Extracted records
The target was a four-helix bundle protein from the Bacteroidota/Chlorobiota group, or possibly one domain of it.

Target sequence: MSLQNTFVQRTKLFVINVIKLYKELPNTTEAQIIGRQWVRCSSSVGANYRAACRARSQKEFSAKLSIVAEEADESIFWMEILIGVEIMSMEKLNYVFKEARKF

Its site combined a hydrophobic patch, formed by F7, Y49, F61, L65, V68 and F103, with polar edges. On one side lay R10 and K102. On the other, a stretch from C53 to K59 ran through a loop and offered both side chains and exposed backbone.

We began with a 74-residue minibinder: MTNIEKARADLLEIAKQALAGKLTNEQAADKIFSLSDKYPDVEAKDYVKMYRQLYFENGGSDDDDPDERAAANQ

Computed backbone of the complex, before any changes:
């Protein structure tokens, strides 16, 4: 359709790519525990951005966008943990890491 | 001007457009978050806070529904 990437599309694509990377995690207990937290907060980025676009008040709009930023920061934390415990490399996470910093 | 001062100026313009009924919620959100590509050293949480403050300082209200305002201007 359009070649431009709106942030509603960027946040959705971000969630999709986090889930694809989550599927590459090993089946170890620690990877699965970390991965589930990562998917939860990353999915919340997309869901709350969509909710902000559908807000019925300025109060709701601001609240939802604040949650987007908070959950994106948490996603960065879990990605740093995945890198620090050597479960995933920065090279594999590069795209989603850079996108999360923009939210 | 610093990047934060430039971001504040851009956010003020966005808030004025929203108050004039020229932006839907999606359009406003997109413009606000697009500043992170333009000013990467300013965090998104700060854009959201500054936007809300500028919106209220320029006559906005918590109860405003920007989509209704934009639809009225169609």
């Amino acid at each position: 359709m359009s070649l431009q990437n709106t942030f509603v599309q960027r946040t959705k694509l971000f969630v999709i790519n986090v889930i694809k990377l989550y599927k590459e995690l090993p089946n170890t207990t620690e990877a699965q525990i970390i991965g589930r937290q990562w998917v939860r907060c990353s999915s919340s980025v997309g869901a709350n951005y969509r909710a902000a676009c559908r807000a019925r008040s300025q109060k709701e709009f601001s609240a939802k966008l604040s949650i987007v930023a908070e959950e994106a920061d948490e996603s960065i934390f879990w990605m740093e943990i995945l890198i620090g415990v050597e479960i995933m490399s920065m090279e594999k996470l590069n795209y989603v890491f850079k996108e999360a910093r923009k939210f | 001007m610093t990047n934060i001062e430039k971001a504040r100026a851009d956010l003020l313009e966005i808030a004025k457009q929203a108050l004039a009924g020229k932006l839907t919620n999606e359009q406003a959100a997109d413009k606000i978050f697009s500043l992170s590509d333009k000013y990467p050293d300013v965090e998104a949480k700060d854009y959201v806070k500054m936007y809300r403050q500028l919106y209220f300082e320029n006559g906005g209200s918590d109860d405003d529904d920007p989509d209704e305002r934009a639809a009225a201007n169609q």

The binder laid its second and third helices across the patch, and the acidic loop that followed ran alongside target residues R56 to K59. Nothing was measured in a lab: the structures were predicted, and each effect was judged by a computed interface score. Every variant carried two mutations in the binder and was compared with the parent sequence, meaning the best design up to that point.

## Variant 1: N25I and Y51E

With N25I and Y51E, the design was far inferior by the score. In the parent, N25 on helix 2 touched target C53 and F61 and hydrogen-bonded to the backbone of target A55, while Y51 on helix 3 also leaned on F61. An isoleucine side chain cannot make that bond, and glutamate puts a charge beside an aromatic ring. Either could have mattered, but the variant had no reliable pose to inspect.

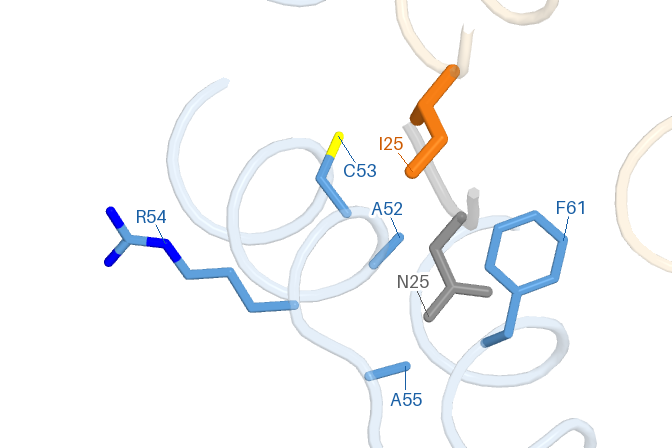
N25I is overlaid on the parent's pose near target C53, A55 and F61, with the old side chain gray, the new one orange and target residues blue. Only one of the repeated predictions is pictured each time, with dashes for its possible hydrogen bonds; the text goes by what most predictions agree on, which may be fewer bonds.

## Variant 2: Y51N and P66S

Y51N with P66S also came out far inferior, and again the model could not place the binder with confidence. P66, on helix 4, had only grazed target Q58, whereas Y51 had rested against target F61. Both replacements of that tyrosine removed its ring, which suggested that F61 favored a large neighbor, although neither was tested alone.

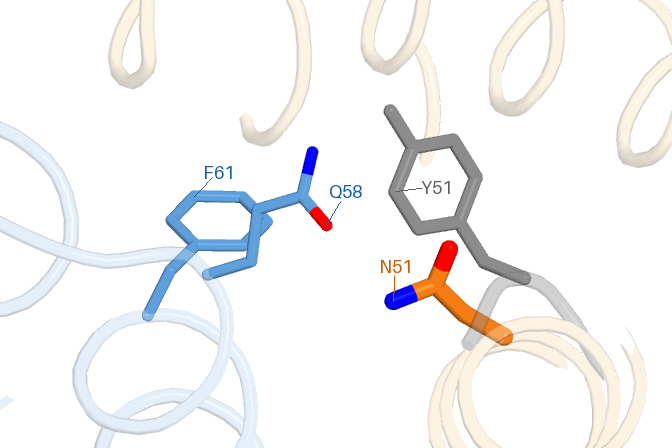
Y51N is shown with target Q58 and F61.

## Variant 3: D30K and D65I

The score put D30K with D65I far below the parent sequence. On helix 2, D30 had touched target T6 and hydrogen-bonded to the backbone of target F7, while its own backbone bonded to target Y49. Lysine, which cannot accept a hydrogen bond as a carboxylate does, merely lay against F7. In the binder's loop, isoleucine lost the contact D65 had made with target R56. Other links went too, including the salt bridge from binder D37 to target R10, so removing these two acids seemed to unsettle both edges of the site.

Directions for this task
Both the first line of the records above and the line containing "Computed backbone of" are to be transcribed exactly, together with every line between them, and nothing else.

Output of the task
The target was a four-helix bundle protein from the Bacteroidota/Chlorobiota group, or possibly one domain of it.

Target sequence: MSLQNTFVQRTKLFVINVIKLYKELPNTTEAQIIGRQWVRCSSSVGANYRAACRARSQKEFSAKLSIVAEEADESIFWMEILIGVEIMSMEKLNYVFKEARKF

Its site combined a hydrophobic patch, formed by F7, Y49, F61, L65, V68 and F103, with polar edges. On one side lay R10 and K102. On the other, a stretch from C53 to K59 ran through a loop and offered both side chains and exposed backbone.

We began with a 74-residue minibinder: MTNIEKARADLLEIAKQALAGKLTNEQAADKIFSLSDKYPDVEAKDYVKMYRQLYFENGGSDDDDPDERAAANQ

Computed backbone of the complex, before any changes:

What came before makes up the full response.